[DATASET ENTRIES Boundary: Start]
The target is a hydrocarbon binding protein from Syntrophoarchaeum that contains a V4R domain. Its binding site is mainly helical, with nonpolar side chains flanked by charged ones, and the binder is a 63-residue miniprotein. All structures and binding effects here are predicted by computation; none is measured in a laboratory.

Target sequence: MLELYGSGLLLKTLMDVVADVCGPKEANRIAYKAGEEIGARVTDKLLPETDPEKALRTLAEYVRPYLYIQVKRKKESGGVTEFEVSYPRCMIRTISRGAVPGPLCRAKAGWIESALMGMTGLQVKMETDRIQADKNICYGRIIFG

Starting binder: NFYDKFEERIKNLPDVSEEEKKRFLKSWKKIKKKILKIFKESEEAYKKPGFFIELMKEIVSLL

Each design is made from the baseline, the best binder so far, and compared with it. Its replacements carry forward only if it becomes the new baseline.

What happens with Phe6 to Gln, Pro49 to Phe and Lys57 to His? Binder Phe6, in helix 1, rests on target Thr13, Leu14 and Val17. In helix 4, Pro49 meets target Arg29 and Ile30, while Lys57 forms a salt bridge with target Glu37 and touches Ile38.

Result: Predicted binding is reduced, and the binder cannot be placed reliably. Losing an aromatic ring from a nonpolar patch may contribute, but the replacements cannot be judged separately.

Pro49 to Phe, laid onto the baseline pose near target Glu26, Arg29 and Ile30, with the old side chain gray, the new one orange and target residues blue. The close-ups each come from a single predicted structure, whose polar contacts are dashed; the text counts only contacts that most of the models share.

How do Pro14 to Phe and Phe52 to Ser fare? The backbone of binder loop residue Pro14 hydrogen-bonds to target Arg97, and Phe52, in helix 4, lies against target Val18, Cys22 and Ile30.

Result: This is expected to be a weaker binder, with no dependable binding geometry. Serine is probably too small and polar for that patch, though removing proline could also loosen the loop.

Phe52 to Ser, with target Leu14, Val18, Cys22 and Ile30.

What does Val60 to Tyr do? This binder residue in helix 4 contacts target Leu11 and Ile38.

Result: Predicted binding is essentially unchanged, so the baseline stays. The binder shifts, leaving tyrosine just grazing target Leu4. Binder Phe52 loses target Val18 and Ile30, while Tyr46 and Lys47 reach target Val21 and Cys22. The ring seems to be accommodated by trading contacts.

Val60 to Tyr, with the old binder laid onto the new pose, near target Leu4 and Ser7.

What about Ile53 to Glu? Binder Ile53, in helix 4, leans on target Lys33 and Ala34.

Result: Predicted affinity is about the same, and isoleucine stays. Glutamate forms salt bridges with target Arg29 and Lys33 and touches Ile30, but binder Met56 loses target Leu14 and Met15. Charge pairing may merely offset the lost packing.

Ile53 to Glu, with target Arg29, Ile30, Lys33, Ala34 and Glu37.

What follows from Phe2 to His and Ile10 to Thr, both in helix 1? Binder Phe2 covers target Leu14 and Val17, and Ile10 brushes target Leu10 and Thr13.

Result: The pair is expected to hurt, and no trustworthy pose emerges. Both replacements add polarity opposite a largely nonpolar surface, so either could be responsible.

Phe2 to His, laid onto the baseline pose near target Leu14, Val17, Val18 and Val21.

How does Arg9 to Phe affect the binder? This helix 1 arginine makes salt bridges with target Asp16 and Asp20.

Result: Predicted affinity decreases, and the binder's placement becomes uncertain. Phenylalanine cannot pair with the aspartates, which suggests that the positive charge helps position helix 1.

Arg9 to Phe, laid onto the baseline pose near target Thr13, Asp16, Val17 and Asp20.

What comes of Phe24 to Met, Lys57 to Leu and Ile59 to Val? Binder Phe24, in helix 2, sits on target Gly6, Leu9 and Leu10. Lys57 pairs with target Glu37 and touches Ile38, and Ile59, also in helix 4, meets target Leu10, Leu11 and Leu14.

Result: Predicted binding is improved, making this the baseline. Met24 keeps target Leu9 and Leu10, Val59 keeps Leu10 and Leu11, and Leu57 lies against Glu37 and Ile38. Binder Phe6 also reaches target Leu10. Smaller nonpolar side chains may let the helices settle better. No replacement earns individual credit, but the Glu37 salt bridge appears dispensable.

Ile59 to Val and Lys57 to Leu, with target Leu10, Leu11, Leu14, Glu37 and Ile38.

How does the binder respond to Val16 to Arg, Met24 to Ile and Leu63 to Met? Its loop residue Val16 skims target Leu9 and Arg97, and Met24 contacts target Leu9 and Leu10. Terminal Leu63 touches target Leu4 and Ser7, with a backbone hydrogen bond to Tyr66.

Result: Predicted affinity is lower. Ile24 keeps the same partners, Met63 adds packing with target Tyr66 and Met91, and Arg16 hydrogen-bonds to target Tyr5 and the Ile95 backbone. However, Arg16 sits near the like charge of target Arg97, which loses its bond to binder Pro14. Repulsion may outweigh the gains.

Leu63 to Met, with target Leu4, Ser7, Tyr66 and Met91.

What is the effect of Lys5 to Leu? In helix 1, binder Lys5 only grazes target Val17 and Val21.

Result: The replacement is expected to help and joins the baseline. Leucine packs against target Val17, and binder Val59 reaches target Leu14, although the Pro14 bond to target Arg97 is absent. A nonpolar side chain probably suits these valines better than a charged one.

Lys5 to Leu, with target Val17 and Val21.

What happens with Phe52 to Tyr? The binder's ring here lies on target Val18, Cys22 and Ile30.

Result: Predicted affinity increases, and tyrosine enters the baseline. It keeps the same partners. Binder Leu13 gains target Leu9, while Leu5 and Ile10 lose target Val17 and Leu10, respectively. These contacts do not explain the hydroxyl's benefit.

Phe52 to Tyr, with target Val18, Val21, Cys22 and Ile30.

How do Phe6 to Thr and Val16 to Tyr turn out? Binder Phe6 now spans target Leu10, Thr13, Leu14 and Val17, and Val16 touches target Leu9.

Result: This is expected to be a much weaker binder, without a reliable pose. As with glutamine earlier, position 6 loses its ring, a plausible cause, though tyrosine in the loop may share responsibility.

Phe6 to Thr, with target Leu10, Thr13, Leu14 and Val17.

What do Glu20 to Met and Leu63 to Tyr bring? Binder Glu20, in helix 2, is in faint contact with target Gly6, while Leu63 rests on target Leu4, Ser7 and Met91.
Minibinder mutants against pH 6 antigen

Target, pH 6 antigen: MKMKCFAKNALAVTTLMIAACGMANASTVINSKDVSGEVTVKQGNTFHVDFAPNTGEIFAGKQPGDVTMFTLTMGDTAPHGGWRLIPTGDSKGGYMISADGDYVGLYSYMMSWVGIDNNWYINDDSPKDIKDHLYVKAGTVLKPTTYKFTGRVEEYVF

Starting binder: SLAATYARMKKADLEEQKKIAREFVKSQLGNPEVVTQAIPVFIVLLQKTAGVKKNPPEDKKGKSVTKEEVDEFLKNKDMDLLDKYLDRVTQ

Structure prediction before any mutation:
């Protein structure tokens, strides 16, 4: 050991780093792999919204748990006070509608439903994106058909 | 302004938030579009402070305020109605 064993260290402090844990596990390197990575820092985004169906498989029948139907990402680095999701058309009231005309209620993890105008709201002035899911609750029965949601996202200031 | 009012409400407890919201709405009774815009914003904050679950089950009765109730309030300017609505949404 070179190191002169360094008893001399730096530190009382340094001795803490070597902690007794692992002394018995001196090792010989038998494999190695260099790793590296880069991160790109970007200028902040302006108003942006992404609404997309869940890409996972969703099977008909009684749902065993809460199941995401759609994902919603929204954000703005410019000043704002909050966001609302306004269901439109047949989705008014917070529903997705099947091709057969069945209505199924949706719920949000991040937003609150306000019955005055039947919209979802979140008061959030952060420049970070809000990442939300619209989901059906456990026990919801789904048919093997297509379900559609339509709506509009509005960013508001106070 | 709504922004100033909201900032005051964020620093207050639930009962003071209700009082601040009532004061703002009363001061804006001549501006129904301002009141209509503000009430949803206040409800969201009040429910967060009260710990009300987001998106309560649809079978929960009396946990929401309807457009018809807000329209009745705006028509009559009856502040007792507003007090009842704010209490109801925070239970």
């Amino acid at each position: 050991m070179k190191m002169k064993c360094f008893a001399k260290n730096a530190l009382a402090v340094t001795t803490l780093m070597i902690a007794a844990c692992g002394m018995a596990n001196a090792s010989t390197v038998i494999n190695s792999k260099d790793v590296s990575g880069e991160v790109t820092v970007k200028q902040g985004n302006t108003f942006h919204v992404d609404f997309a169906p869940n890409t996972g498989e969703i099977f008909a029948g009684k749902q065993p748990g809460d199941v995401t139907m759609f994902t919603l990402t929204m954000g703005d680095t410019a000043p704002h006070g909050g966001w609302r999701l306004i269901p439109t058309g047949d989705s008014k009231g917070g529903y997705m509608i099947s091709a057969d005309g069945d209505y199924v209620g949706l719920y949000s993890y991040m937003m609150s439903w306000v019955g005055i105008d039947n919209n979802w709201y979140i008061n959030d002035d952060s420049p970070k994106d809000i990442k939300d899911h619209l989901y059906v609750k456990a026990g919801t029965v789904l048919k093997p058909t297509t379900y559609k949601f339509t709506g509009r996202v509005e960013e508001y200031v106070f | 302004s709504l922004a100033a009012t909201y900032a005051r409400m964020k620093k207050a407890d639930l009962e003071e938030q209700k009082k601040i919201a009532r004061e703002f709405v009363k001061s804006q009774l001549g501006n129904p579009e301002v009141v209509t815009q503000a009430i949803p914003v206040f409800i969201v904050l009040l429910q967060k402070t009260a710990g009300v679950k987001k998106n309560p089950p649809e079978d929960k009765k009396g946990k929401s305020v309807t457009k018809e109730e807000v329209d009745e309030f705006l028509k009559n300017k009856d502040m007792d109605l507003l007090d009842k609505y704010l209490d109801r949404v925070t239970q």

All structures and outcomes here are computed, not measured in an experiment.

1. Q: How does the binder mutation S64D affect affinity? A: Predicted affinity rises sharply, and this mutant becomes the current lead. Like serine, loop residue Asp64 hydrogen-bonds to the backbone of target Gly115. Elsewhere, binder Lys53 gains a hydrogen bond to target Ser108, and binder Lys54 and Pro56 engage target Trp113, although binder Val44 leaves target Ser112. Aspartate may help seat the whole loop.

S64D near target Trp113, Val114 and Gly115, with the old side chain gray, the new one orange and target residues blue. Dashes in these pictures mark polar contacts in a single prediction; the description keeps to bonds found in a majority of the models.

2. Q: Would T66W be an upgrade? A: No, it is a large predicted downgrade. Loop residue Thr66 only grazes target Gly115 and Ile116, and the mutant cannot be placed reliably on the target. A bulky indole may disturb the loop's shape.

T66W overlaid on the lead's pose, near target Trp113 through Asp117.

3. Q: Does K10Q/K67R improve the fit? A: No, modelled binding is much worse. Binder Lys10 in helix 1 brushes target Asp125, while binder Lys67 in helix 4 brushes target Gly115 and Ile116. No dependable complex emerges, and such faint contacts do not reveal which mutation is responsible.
[DATASET ENTRIES Boundary: End]
§ **ACTIVITY**
Every line above that carries the string "faint" should be copied.

§ **REPLY**
What do Glu20 to Met and Leu63 to Tyr bring? Binder Glu20, in helix 2, is in faint contact with target Gly6, while Leu63 rests on target Leu4, Ser7 and Met91.
3. Q: Does K10Q/K67R improve the fit? A: No, modelled binding is much worse. Binder Lys10 in helix 1 brushes target Asp125, while binder Lys67 in helix 4 brushes target Gly115 and Ile116. No dependable complex emerges, and such faint contacts do not reveal which mutation is responsible.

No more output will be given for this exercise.